While
conceding that, in the abstract, the fact that accrued liability balances in
Nortel’s balance sheet were restated is capable of supporting an inference
that, in their original form, the financial statements misrepresented the
company’s financial results, the court, based on the evidence , could not draw
such an inference in this case..
Nortel
reported its financial results in accordance with US GAAP and Canadian
Generally Accepted Accounting Principles (“Canadian GAAP”). The primary
financial statements were prepared in accordance with US GAAP.
In
the opinion, the court applied the definition of materiality such that misrepresented
financial results are material if, in light of the surrounding circumstances,
the magnitude of the item is such that it is probable that the judgment of a
reasonable member of the investing public would have been changed or influenced
by the correction of the item. The omission of a financial result is
material if, in light of the surrounding circumstances, the magnitude of the
item is such that it is probable that the judgment of a reasonable member of
the investing public would have been changed or influenced by the disclosure of
the item.
The
court also found that Nortel was a significant Deloitte & Touche client and
that Deloitte was embedded in one form or another in all aspects of Nortel’s
operations. The evidence is replete with communications between Nortel staff
and Deloitte staff. Many of the witnesses testified that, when Deloitte asked
for information, it was provided. This assertion is amply borne out by the
documentary record, said the court.
In 2007, the company settled
an SEC enforcement action alleging that it had engaged in accounting fraud to
close gaps between its true performance, its internal targets and Wall Street
expectations.

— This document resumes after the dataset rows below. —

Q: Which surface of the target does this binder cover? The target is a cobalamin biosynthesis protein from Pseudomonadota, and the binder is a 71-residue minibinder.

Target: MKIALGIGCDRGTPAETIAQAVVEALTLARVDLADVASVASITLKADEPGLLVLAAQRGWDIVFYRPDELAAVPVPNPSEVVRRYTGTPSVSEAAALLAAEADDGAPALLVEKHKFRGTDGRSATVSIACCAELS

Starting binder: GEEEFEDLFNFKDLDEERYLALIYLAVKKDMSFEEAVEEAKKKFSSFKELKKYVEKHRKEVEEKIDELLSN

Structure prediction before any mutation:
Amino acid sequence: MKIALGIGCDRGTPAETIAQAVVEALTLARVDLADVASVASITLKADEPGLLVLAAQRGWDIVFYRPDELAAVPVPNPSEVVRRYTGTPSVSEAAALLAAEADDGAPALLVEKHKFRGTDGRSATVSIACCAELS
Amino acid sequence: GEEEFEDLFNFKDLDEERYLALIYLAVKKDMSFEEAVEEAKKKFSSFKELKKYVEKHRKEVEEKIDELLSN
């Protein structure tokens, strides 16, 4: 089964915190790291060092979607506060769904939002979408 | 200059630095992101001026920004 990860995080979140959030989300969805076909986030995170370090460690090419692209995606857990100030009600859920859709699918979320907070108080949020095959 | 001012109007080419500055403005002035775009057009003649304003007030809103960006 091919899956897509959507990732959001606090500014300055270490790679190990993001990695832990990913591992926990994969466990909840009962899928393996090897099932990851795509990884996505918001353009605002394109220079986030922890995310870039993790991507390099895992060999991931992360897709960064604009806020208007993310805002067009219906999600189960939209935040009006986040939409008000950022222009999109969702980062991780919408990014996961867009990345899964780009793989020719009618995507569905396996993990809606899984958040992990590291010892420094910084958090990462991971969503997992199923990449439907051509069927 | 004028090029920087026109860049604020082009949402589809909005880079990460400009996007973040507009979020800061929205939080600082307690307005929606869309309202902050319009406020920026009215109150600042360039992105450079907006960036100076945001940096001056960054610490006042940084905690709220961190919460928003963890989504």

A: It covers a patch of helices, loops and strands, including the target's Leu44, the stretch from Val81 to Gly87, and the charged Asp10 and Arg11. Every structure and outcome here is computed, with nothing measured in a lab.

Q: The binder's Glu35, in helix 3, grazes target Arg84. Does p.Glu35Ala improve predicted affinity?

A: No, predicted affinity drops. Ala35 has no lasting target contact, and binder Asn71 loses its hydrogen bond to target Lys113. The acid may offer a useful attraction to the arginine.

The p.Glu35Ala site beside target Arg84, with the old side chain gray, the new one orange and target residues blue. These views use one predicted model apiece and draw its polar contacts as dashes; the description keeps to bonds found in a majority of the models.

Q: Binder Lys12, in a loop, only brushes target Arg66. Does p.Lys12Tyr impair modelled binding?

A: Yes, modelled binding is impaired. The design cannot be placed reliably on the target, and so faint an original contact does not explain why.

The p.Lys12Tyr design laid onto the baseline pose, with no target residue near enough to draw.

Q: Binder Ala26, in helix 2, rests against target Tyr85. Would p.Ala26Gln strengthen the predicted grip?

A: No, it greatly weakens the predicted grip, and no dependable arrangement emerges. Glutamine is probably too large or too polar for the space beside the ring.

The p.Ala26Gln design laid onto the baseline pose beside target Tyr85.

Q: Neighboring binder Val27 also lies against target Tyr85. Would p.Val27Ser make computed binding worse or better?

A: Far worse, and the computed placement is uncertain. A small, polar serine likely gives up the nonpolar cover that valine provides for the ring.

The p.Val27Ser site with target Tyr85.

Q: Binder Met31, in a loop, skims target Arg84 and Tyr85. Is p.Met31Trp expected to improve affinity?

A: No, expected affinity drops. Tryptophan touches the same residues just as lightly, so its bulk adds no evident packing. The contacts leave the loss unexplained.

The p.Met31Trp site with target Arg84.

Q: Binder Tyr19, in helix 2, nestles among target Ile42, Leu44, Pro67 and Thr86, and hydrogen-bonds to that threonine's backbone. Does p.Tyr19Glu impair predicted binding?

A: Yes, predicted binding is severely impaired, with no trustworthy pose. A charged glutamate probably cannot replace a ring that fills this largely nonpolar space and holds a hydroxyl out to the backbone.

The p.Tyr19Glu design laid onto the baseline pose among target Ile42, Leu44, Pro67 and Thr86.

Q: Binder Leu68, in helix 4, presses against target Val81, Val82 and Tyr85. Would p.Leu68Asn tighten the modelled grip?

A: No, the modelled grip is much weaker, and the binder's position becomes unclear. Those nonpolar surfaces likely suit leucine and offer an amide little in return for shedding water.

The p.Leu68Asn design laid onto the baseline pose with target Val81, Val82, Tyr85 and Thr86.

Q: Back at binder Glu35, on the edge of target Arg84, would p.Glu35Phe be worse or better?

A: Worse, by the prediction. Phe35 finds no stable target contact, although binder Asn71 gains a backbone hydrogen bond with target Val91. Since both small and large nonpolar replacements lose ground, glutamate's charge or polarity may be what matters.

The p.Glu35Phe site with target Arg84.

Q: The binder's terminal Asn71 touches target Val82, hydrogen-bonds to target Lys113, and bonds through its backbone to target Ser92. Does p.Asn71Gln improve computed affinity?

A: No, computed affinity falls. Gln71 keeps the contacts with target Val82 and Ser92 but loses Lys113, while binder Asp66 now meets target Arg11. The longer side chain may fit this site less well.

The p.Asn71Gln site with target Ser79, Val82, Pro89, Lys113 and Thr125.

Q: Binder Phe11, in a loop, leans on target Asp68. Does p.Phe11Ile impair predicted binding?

Without admitting or denying the Commission's charges, the
company agreed to pay a $35 million civil penalty, which the Commission placed
in a Fair Fund for distribution to affected shareholders. The company also
agreed to report periodically to the SEC staff on its progress in implementing
remedial measures and resolving an outstanding material weakness over its
revenue recognition procedures. SEC v. Nortel Networks Corp., SD NY, Oct. 15,
2007, Civil Action No. 07-CV-8851 (S.D.N.Y.), Oct 15, 2007.